'''
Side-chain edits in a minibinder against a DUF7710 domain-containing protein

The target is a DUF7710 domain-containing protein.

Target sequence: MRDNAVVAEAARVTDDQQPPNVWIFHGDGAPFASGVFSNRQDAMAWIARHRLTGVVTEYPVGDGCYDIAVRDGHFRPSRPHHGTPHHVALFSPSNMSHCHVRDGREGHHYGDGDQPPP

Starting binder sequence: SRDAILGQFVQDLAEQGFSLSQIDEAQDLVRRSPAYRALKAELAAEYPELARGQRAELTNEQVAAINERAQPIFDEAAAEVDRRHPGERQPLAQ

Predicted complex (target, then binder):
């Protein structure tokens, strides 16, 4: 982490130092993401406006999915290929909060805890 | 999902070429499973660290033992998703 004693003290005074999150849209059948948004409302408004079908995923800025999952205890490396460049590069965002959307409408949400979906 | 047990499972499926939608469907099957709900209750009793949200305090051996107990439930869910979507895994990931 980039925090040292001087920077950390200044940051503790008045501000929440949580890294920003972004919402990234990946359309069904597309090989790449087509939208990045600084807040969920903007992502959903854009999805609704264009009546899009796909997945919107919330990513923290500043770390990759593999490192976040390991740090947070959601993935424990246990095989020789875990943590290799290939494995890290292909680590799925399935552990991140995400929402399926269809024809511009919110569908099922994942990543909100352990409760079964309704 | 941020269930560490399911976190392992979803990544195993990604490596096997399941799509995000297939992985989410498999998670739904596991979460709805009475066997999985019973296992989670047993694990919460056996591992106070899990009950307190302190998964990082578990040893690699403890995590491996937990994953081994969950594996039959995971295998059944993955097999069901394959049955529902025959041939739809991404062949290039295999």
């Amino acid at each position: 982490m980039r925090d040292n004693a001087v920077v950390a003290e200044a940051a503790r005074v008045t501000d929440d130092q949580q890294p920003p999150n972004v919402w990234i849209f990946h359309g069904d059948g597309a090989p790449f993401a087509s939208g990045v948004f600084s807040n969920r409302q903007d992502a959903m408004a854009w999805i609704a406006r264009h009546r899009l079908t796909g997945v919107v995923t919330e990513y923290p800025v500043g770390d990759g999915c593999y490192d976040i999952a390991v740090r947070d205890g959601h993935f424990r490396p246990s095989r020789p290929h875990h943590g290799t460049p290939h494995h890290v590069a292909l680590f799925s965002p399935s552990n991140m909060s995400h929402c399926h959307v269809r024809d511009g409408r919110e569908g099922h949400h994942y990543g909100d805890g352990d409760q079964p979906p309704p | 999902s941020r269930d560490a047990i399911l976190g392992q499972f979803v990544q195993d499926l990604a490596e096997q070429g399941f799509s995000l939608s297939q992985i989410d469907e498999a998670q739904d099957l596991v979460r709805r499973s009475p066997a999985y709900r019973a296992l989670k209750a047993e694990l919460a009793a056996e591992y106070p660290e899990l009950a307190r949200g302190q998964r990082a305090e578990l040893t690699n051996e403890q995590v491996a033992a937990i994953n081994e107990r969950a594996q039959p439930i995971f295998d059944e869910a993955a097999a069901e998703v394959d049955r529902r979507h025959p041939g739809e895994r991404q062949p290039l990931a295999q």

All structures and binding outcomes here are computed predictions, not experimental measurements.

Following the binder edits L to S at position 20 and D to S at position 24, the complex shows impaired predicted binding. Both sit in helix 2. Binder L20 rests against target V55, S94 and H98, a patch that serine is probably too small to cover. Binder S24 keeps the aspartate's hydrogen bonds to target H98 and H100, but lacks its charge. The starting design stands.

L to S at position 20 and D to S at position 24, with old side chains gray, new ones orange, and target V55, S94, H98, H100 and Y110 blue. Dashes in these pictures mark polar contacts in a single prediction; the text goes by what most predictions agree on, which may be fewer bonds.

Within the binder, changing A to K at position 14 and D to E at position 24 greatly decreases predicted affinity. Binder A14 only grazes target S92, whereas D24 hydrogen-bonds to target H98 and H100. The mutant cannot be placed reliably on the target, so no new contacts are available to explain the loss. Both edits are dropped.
'''
» **PROBLEM DESCRIPTION**
Copy, from the material, each line that holds the string "complex".

» **SOLUTION TO THIS EXERCISE**
Predicted complex (target, then binder):
Following the binder edits L to S at position 20 and D to S at position 24, the complex shows impaired predicted binding. Both sit in helix 2. Binder L20 rests against target V55, S94 and H98, a patch that serine is probably too small to cover. Binder S24 keeps the aspartate's hydrogen bonds to target H98 and H100, but lacks its charge. The starting design stands.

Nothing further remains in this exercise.